In MongoDB, replication is accomplished via replica sets that allow developers to copy data from a primary server or node across multiple secondaries. This allows your application to run some queries on secondaries instead of the primary, avoiding contention and leading to improved load balancing.
Replica sets provide several advantages to MongoDB developers:
Redundancy and data availability: Replication can be very helpful in case of disastrous events like hardware failures or server crashes. Should a primary node fail, an election process will automatically elect a new primary node from the remaining secondary nodes.
Load sharing: Replica sets offer better scalability for your applications. As an example, developers can configure their applications to read from multiple servers to help with load balancing among replica sets.
Data locality: In terms of performance, replication also improves latency for read usage. If you have the same data spread out across multiple servers, that data can be accessed at the location closest to the end user.
Sharded clusters in MongoDB are another way to potentially improve performance. Like replication, sharding is a way to distribute large data sets across multiple servers. Using what’s called a shard key, developers can copy pieces of data (or “shards”) across multiple servers. These servers work together to utilize all of the data.

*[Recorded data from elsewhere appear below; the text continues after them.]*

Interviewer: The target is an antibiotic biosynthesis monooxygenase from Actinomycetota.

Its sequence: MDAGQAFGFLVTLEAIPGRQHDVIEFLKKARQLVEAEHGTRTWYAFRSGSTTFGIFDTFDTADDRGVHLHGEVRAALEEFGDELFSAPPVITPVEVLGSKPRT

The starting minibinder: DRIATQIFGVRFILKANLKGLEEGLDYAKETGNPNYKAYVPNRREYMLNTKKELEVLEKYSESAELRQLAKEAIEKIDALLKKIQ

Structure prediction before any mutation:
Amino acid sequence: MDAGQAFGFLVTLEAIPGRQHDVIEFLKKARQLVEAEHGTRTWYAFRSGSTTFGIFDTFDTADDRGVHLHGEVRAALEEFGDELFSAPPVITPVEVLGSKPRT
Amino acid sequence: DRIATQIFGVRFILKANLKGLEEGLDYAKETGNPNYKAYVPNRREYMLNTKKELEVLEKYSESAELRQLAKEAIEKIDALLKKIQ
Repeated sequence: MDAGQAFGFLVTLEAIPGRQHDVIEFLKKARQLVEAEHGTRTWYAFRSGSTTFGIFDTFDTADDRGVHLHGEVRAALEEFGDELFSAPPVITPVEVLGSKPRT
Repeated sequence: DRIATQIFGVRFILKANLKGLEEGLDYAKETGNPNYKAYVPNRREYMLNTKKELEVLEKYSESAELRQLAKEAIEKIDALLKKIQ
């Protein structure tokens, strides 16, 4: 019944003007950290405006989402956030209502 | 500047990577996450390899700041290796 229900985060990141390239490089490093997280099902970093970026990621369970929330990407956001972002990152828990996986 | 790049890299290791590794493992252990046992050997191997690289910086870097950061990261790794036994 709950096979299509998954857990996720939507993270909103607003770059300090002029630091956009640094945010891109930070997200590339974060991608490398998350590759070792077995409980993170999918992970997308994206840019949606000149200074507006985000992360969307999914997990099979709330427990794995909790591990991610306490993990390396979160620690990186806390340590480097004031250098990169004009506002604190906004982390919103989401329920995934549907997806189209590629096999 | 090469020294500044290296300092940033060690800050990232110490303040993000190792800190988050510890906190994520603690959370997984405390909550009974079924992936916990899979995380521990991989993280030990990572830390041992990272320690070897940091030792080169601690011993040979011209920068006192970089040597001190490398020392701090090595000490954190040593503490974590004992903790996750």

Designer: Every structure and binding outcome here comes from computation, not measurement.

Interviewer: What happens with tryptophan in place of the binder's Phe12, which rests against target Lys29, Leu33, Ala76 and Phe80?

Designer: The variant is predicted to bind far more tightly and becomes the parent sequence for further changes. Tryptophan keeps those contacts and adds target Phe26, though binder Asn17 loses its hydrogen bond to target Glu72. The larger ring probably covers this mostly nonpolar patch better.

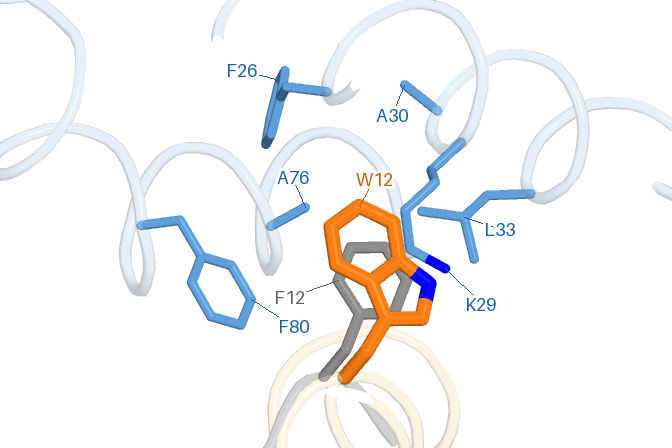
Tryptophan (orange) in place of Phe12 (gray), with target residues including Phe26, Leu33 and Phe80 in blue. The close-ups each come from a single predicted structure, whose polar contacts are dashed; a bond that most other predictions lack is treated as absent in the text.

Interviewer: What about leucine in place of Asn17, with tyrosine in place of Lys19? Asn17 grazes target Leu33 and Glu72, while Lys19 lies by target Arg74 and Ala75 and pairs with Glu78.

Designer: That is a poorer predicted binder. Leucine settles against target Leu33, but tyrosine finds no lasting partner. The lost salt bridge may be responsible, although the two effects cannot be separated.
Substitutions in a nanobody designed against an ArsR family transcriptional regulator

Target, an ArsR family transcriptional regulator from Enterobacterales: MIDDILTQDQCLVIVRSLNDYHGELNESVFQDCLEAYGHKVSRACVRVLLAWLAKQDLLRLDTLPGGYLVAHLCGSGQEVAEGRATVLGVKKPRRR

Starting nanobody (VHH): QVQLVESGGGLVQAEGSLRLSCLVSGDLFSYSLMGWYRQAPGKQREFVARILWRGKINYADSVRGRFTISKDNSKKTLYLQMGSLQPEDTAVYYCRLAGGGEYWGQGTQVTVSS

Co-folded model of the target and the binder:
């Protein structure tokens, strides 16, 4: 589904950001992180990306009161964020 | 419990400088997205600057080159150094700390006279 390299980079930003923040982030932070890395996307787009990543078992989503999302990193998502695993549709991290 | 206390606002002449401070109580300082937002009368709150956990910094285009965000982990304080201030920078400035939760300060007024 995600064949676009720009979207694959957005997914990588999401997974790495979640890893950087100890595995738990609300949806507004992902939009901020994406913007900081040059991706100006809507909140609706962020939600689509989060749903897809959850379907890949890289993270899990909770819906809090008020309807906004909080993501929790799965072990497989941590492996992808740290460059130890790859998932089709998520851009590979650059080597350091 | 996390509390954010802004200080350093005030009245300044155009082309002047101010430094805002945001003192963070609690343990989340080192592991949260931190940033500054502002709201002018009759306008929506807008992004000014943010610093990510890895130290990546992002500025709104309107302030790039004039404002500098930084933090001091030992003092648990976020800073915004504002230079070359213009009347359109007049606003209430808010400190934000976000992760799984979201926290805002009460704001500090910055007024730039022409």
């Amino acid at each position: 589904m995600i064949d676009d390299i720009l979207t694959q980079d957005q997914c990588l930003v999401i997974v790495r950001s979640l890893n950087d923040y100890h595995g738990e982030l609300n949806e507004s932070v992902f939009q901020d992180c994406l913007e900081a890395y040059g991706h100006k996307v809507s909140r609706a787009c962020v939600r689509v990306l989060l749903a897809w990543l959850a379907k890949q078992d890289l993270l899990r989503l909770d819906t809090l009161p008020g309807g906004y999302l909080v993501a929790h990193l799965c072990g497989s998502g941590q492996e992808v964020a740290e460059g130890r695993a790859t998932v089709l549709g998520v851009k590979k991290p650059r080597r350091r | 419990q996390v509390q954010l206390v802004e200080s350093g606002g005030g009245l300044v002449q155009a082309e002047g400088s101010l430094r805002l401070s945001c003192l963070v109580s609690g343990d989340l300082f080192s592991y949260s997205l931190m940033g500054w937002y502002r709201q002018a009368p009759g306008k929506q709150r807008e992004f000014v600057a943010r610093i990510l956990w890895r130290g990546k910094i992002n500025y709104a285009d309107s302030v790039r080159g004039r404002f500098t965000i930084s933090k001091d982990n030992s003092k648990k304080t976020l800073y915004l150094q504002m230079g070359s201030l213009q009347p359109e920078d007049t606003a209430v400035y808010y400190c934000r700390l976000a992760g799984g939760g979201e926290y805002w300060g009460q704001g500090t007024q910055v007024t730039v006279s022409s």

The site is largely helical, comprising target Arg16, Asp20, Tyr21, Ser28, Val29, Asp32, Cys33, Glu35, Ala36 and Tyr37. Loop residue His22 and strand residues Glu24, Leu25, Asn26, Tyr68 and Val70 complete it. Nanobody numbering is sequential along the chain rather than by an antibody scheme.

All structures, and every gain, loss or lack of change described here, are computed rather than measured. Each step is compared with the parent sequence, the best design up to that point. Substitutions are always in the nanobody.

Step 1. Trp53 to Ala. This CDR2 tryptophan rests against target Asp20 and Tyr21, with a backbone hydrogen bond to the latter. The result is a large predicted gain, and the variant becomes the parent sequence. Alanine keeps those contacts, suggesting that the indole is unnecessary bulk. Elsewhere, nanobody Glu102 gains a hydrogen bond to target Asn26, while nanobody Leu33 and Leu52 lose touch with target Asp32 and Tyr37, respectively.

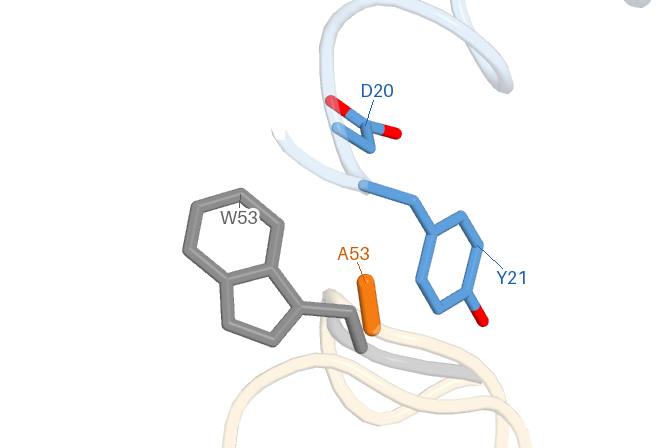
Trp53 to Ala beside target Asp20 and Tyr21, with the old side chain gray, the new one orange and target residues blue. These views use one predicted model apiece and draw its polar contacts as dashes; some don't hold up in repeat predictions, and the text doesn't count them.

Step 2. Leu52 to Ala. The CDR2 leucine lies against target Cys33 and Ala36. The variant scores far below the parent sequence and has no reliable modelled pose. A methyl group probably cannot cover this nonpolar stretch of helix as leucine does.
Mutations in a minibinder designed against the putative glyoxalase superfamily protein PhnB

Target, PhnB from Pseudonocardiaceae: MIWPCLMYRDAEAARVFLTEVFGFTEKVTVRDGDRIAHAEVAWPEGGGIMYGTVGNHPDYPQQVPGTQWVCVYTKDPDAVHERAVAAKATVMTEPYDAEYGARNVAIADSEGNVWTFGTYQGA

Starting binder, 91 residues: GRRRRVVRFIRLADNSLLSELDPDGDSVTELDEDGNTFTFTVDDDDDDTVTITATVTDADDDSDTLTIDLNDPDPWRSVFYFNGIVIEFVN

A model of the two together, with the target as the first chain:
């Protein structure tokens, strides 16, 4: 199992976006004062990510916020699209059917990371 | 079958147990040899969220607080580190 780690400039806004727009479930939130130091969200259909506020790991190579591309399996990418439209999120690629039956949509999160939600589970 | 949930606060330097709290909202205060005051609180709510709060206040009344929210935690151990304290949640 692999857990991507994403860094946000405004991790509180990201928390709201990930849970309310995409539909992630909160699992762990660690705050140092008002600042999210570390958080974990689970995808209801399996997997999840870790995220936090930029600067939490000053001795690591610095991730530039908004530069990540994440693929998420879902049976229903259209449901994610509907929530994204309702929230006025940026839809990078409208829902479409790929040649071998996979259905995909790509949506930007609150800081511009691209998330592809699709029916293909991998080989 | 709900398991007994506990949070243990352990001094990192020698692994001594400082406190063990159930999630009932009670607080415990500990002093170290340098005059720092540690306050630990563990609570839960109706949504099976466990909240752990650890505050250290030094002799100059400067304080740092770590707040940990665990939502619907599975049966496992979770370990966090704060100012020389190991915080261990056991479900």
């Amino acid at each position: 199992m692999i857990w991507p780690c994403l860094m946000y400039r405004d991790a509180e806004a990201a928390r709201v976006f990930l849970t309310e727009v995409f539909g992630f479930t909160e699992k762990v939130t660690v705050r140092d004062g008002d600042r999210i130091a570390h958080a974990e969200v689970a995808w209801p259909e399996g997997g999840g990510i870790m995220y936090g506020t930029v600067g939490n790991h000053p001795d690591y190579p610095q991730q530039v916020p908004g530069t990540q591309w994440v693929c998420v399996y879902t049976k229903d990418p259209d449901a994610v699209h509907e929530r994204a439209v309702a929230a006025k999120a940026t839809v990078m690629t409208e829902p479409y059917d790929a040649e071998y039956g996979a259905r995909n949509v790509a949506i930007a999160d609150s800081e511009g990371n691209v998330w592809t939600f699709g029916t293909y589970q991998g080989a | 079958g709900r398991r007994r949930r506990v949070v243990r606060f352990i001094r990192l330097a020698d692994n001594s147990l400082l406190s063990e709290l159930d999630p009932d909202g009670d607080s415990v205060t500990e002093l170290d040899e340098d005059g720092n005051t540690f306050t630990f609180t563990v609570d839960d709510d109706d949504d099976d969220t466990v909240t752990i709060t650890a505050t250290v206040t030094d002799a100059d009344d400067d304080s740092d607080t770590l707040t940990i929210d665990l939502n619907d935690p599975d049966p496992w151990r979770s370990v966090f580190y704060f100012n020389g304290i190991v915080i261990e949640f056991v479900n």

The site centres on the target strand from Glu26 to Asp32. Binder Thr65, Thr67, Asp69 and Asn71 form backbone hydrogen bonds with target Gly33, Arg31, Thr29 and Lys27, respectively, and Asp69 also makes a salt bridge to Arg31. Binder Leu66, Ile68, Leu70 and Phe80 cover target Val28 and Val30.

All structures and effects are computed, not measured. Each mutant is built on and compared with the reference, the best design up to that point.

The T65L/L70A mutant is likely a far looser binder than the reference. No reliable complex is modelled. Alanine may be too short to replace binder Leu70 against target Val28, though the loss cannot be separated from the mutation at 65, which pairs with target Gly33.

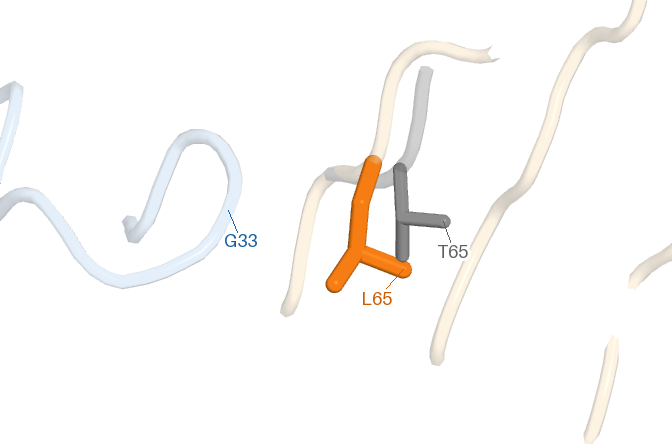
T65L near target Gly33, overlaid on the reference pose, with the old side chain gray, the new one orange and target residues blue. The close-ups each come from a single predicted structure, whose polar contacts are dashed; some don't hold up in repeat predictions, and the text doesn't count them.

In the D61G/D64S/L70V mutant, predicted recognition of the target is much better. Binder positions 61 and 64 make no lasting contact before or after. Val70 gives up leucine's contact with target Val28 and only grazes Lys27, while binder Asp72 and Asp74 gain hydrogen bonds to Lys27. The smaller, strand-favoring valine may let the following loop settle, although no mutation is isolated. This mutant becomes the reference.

Sharding comes with several advantages, including horizontal scaling for reads/writes as well as increased storage capacity and higher availability.
Once again, this is a non-comprehensive list of the top performance best practices for MongoDB. As any experienced database developer will tell you, there are a thousand and one things you can do to improve performance—and they all depend on your exact application.
More importantly, always remember that appropriate data modeling, indexing, embedding, and referencing are basic considerations. Assuming you know the query patterns of your application well, you’ll find that you can get solid performance and a lot of extra mileage out of the distributed and replicated nature of MongoDB.
If all else fails...did we mention that MongoDB Atlas also has a built-in Performance Advisor? It can make your life a whole lot easier if you’re not sure where to start.